Por Sergio Zarricueta Astorga

A lo largo de nuestro país se celebró el Día del Patrimonio Histórico Nacional, una iniciativa implantada por el ex Presidente Ricardo Lagos, con el propósito que los chilenos (as) pudieran tener la oportunidad, al menos una vez al año, de visitar y conocer en forma gratuita los museos y edificios históricos de nuestro país.

Como dato anecdótico, les puedo contar que en Atacama existen declarados 22 Monumentos Históricos Nacionales, lista que encabeza Copiapó con 9; le sigue Tierra Amarilla con 6, luego está Chañaral con 3, Freirina también con 3 y Caldera con uno.

Personalmente, creo que más que celebrar esta fecha, es para llorarla, porque basta ver el estado en que se encuentra la mayoría de los monumentos declarados patrimonio histórico por parte del Consejo de Monumentos Nacionales, un organismo que -a mi juicio- es como el “perro del hortelano”, que no come ni deja comer.

Digo esto porque este organismo es poco y nada lo que aporta en su esencia para la preservación patrimonial, sobre todo en las regiones del norte, no siendo así su preocupación por los edificios de Santiago y el sur de Chile, especialmente, los de Chiloé, pero en cuanto al norte…. NADA.

Me molesta mucho la tarea de este organismo, evidentemente centralista, ya que no basta con declarar a ciertos edificios patrimoniales como “Monumentos Nacionales” para después dejarlos abandonados, sino que también debe perseverar en el cuidado, protección y mantención de ellos, algo que al menos en Atacama no hemos visto nunca jamás.

En nuestra región tenemos ejemplos de sobra en cuanto al estado calamitoso y de destrucción en que se encuentran muchos antiguos edificios, respecto a los cuales este Consejo de Monumentos Nacionales no ha puesto un solo peso para la protección de estas vetustas reliquias que, con el paso del tiempo, se están deteriorando cada día más. Y lo complicado del caso, es que este famoso Consejo tampoco permite que los municipios u organizaciones privadas pongan siquiera un clavo o una manito de pintura en edificios, esculturas u otras piezas patrimoniales que están por caerse o siendo víctima de la corrosión.

Al respecto, tenemos el caso de la Estación de Ferrocarriles de Copiapo, un hermoso edificio que se lo está llevando el inexorable paso del tiempo.
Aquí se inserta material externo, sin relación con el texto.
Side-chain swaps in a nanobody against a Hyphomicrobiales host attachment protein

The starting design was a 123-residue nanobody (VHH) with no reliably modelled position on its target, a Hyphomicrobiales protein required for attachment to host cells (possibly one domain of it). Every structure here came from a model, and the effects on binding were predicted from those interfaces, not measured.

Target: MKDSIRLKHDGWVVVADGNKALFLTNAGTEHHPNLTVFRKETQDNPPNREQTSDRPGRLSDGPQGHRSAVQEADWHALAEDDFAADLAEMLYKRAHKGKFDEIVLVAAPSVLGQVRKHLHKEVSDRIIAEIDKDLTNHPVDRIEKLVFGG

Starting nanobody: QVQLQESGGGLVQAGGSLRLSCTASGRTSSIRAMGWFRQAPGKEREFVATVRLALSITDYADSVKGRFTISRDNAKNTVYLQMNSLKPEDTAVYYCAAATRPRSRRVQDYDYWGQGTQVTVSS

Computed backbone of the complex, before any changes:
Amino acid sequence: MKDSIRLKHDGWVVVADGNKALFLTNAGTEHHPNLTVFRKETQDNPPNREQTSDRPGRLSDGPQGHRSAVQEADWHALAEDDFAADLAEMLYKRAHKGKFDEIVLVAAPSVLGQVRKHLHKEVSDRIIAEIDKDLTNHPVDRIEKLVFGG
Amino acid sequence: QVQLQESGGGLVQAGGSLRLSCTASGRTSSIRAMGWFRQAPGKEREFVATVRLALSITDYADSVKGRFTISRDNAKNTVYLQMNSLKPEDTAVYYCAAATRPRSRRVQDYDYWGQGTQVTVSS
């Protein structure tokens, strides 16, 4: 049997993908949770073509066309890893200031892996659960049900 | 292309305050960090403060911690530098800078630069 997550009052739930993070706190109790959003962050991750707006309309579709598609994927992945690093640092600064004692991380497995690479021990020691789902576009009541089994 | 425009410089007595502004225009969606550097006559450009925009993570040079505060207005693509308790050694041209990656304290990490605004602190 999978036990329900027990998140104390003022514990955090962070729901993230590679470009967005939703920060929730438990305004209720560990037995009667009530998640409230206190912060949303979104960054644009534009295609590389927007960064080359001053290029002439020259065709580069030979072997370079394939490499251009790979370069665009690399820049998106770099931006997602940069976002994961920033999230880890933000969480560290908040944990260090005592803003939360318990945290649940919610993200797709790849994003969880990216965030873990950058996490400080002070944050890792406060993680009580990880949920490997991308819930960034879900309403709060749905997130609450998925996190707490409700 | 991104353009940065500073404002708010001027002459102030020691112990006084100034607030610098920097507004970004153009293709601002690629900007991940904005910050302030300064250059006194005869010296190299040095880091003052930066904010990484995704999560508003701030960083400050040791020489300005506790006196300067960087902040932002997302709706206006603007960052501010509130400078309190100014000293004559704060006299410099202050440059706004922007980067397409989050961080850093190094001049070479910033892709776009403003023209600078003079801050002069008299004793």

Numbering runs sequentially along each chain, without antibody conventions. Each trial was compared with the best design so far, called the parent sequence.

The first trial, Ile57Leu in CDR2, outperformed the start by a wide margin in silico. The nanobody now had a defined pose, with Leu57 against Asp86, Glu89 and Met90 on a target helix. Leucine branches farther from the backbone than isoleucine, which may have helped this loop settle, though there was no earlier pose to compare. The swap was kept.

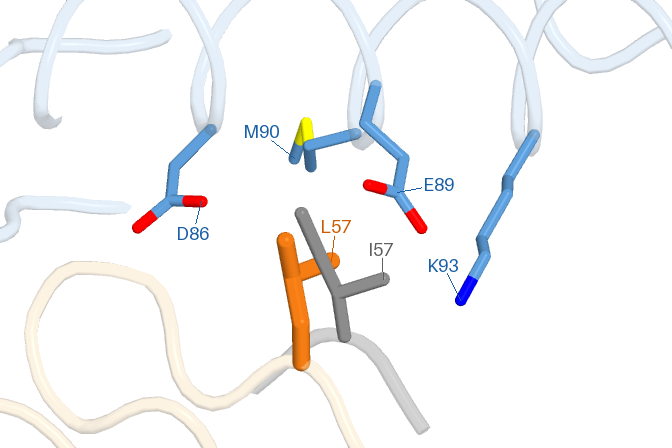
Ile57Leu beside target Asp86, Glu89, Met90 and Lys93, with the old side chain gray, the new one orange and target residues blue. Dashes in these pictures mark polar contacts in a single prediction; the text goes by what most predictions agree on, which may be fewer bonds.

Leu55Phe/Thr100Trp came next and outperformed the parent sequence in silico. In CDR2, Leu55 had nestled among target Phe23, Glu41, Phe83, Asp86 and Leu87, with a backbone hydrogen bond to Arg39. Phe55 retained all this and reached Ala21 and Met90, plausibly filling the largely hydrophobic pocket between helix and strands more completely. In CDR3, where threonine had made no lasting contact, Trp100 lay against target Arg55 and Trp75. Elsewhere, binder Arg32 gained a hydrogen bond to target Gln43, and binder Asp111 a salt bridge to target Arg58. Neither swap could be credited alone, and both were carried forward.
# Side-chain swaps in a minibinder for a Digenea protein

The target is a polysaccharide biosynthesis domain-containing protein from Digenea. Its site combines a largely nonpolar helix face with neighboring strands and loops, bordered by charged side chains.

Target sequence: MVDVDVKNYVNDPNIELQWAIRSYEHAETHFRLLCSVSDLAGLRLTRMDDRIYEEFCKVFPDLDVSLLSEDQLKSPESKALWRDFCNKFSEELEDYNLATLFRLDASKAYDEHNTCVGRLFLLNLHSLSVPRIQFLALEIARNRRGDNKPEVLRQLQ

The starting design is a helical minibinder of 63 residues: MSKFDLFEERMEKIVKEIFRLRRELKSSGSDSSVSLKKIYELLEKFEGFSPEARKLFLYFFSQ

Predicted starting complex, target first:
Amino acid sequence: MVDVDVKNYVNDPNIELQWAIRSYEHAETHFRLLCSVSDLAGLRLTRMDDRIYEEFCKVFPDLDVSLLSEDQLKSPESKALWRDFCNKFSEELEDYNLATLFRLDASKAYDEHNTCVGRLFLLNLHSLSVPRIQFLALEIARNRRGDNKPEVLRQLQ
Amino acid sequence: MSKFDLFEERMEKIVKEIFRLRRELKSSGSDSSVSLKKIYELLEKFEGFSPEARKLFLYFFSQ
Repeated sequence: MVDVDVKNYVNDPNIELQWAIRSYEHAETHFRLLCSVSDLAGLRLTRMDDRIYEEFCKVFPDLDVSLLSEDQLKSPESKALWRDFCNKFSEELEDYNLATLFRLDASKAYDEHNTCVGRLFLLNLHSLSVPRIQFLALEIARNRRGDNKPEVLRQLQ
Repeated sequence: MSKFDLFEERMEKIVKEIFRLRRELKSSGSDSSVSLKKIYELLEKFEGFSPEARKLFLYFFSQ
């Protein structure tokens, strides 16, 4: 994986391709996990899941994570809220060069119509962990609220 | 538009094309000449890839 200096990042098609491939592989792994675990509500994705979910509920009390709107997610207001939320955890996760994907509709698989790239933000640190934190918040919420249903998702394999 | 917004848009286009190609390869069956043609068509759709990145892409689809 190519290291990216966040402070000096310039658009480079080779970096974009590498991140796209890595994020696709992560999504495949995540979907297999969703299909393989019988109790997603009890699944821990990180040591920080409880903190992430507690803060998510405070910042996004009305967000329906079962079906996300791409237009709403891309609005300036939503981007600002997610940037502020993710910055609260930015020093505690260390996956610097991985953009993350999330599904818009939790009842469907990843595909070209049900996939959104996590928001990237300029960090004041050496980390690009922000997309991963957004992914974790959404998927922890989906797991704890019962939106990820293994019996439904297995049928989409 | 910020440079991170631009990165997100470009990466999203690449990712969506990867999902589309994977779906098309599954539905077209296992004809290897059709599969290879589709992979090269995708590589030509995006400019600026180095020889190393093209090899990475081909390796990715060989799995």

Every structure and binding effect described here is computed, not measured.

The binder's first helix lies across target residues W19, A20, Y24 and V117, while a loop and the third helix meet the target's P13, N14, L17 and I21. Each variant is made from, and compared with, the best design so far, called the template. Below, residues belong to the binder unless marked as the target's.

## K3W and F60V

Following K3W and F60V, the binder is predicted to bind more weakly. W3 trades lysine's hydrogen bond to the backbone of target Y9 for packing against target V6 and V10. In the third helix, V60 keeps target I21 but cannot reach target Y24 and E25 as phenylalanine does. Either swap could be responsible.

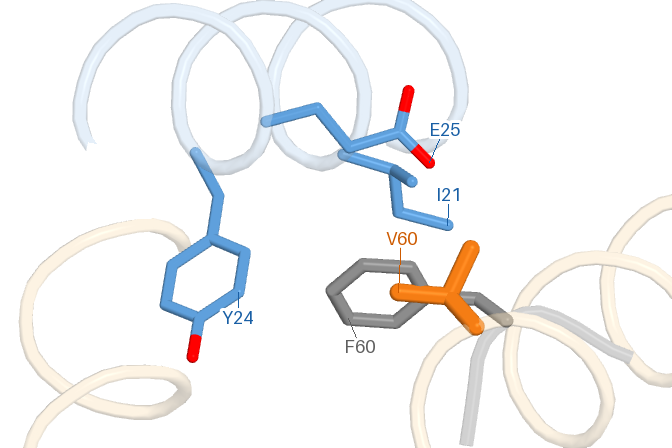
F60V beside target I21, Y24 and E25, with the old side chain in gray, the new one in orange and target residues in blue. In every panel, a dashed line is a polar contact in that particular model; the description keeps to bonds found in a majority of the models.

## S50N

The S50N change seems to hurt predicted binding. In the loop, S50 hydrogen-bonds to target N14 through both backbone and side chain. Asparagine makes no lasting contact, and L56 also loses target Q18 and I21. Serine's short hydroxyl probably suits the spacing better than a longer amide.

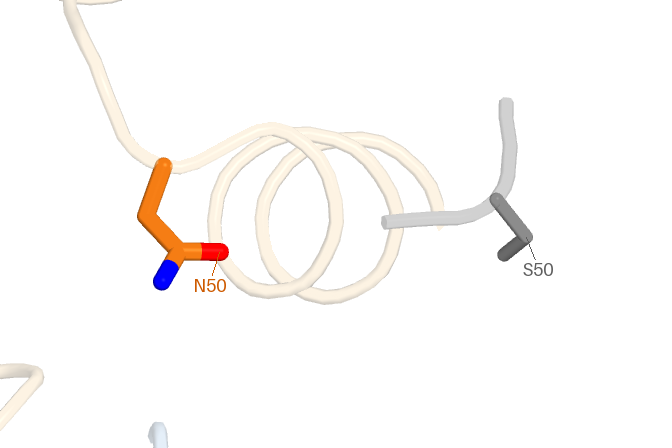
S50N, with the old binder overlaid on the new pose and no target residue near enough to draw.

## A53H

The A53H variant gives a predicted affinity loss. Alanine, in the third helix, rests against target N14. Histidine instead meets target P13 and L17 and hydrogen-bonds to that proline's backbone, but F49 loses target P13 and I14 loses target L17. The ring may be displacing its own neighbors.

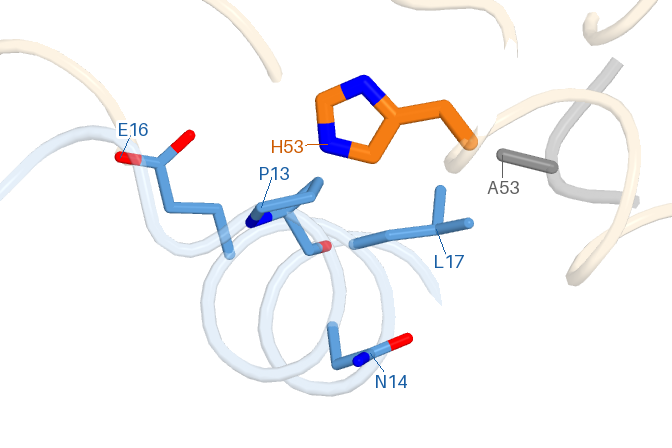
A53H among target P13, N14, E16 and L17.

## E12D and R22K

A esto súmele, la primera locomotora que corrió en Sudamérica y que esta a la intemperie en el patio de la Casa Central de la Universidad de Atacama.

En Tierra Amarilla, acontece algo parecido con la casa de Jotabeche que, prácticamente, está destruida en su mayor parte; sin embargo, los señores del Consejo de Monumentos Nacionales, jamás se han dignado venir a conocer su estado de conservación, al igual como acontece con la iglesia de Nantoco, la fundición incaica “Viña del Cerro” y la casa patrimonial que perteneció a don Apolinario Soto, el propietario de la rica mina de plata de Tres Puntas.
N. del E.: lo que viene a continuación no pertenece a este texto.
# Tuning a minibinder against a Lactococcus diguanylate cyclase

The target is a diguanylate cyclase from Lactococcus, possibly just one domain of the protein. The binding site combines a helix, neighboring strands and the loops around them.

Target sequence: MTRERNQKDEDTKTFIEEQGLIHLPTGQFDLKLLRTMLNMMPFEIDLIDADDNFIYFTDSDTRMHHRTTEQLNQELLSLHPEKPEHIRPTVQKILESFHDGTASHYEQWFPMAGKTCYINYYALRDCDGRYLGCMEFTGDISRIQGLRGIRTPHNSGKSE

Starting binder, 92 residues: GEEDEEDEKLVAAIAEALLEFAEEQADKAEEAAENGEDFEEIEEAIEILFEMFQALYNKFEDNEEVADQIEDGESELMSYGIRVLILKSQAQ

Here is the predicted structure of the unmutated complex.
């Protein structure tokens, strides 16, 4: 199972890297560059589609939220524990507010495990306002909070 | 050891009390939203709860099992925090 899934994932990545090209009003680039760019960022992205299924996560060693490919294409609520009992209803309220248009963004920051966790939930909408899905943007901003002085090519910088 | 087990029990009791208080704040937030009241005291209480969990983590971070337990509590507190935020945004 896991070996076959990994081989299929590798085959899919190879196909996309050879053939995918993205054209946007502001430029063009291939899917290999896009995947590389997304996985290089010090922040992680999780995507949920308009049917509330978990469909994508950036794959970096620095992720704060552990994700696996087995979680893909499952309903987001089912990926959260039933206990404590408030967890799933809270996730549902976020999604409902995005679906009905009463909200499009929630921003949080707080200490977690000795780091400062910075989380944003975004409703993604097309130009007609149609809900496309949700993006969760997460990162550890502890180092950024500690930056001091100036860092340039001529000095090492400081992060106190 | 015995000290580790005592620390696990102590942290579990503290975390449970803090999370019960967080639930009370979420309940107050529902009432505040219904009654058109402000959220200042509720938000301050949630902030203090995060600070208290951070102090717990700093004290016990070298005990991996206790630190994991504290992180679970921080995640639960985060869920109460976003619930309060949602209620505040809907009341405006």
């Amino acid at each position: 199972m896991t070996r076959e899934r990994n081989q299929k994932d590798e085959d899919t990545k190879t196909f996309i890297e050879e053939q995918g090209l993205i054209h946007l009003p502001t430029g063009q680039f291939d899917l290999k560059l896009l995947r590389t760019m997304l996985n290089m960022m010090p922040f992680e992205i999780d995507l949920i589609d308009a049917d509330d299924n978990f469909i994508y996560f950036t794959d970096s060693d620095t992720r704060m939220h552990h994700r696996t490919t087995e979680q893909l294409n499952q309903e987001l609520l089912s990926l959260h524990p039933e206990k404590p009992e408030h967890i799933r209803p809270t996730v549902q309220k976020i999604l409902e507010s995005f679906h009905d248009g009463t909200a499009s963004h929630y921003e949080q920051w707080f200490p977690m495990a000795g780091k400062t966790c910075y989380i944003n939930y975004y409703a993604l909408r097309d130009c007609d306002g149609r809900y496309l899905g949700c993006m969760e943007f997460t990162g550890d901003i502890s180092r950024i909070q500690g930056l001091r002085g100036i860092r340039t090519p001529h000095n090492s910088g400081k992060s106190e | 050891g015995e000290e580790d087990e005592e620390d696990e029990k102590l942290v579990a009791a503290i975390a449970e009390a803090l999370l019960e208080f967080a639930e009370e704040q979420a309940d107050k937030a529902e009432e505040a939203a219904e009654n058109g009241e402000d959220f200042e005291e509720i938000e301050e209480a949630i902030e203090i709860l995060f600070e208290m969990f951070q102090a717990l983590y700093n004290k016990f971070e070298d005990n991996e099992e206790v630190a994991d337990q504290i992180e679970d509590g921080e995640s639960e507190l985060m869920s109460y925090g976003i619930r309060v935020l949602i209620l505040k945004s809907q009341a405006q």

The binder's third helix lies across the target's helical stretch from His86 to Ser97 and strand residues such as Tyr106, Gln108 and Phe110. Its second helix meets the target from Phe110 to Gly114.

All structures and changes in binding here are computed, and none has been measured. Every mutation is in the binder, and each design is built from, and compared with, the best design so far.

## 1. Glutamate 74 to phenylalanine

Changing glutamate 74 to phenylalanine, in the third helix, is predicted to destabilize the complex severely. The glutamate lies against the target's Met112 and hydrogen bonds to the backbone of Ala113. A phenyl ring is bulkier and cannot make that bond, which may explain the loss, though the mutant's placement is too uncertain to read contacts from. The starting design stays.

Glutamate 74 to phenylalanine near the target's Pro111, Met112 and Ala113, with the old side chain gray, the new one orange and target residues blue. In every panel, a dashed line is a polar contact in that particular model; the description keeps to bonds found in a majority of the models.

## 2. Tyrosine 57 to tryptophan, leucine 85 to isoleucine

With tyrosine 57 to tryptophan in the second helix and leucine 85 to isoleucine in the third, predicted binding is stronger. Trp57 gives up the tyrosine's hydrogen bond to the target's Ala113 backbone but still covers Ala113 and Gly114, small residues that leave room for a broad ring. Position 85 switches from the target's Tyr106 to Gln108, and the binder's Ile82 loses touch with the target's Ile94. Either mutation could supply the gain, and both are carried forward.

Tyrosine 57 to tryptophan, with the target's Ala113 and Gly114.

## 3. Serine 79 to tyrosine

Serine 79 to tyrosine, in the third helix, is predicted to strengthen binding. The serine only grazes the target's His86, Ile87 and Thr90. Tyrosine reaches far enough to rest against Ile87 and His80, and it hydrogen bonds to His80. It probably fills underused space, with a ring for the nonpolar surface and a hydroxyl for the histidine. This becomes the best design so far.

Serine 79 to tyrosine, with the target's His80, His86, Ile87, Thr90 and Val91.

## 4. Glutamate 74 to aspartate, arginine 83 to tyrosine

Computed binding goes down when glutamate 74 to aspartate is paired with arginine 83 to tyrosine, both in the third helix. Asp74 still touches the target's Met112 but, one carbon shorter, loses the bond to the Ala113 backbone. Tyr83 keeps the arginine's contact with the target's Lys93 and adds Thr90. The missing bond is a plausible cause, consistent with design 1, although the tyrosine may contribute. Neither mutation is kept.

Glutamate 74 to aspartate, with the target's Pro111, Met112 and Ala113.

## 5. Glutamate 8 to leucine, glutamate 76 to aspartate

¿Dónde estuvieron los señores que representan a este organismo cuando el propio Estado de Chile determinó hacer desaparecer el histórico campamento minero de Potrerillos? En fin, respecto a este organismo, podríamos seguir sacándolo a la pizarra y dejando al descubierto su ineficacia e ineptitud frente a la realidad que demanda la conservación de nuestro patrimonio histórico cultural en Atacama.